The results indicate that our hypothesis that there is a relationship between patient health status and EHR completeness is correct. EHR data are not missing at random. Both medication orders and laboratory results show a significant increase in data points per patient as ASA Class increases. Moreover, as the cutoff for what constitutes a complete record increases, the proportion of records considered complete concentrates towards the patients in higher ASA Classes.

This indicates that a sample of patients naively drawn from the EHR-- assuming the records chosen are limited to those with sufficient data to be considered complete for the task at hand-- will almost invariably be biased towards sicker patients. In other words, those patients with records deemed complete for a given study are unlikely to be representative of the population of interest.
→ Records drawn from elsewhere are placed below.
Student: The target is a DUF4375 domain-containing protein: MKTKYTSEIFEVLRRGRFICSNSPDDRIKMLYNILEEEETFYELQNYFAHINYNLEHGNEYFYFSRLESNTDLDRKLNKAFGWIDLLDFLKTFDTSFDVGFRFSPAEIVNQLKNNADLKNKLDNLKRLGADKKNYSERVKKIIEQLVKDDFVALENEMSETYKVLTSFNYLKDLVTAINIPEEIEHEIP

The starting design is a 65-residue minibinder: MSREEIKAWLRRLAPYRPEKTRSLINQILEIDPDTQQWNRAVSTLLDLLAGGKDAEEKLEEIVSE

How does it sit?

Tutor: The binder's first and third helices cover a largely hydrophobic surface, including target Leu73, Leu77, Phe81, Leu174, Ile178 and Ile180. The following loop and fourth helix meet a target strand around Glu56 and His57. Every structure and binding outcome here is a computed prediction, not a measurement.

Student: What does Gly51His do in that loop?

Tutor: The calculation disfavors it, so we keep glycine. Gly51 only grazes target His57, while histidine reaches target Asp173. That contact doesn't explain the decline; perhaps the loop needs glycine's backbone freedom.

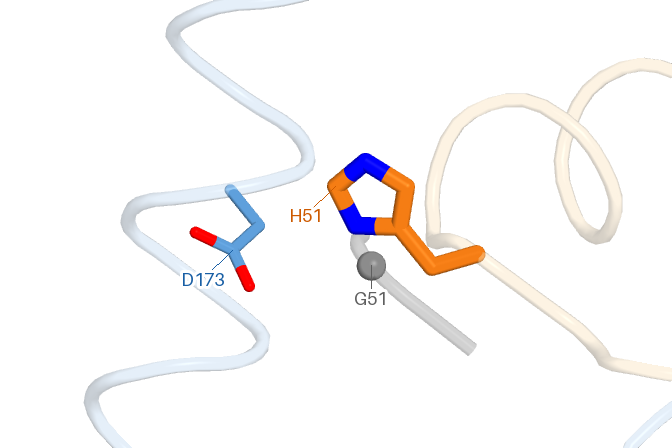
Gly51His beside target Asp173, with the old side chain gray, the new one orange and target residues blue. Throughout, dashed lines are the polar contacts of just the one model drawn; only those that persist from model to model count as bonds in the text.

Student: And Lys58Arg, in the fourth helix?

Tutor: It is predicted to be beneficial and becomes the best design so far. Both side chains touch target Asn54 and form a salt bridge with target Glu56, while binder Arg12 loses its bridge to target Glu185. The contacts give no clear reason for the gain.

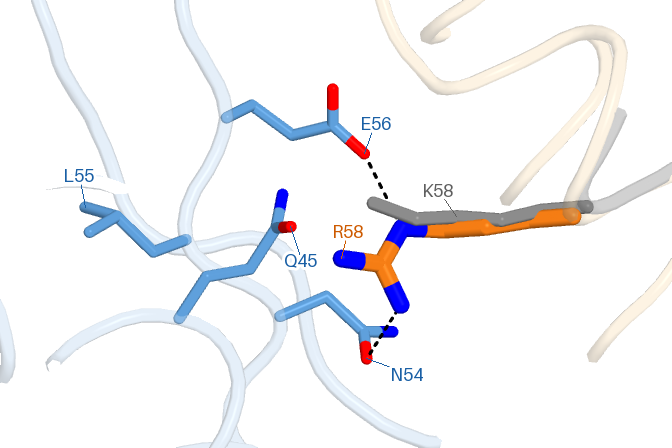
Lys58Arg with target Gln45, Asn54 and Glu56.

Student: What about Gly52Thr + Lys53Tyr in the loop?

These findings are in line with previous work by Collins et al., who found that nursing documentation trends were related to patient mortality.21,22 At least in the case of completeness, data quality problems introduce not only noise into EHR data, but bias as well.

A secondary finding suggested by our results is that data consumers may have a difficult time identifying healthy patients with sufficient data for secondary use. This is problematic for those seeking healthy controls or comparison cohorts for research purposes.

Limitations

Because of the reliance of our analysis on the presence of ASA Class for all patients in our sample, only anesthesia patients were included in this study. These patients may not be representative of the overall population with data in the CDW. By extension, the CDW itself may not be representative of typical EHR databases due to the tertiary academic medical setting. Nevertheless, we believe that the essential concept proven by this study—that there is a relationship between record completeness and patient health—will hold true across a broad range of clinical database and institutions.

Future Directions

We intend to continue this research by investigating factors that might be driving the observed trend. For example, we could consider the procedure performed, the diagnosis, the emergency status of the surgery, or inpatient/outpatient status prior to surgery. All are potential confounders.

It would also be helpful to focus on special populations, such as children or pregnant women. One might expect, for example, that pregnant women would be mostly ASA Classes 1 and 2, but with good chart completeness prior to their anesthetic due to pre-natal care. These special populations may require further consideration.

Finally, we hope in the future to identify or develop methodological approaches to selecting complete patient records from EHR databases while avoiding the introduction of bias in the form of patient health status.

Conclusion

In this sample of 5,000 patients the percentage of complete records varied with ASA Class. This relationship held true for laboratory result and medication order data. Using ASA Class as a surrogate for patient health, the data confirm our initial hypothesis that there exists a statistically significant difference between the completeness of electronic health records for sick patients and the completeness of electronic health records for healthy patients. Sicker patients tend to have more complete records and healthier patients tend to have records that are less complete.

These results should serve as a word of caution to researchers wishing to use EHR data for research. Investigators wishing to reuse EHR data must be aware that blind sampling of complete records within an EHR database may skew the sampled population towards sicker patients.

Acknowledgments

We would like to thank Dr. Bruce Levin and Dr. Charles DiMaggio for their assistance in the preparation of this manuscript. This research was funded under NLM grant R01LM009886 and R01LM010815, an NLM training grant 5T15LM007079, and CTSA award UL1 TR000040. Its contents are solely the responsibility of the authors and do not necessarily represent the official view of NIH.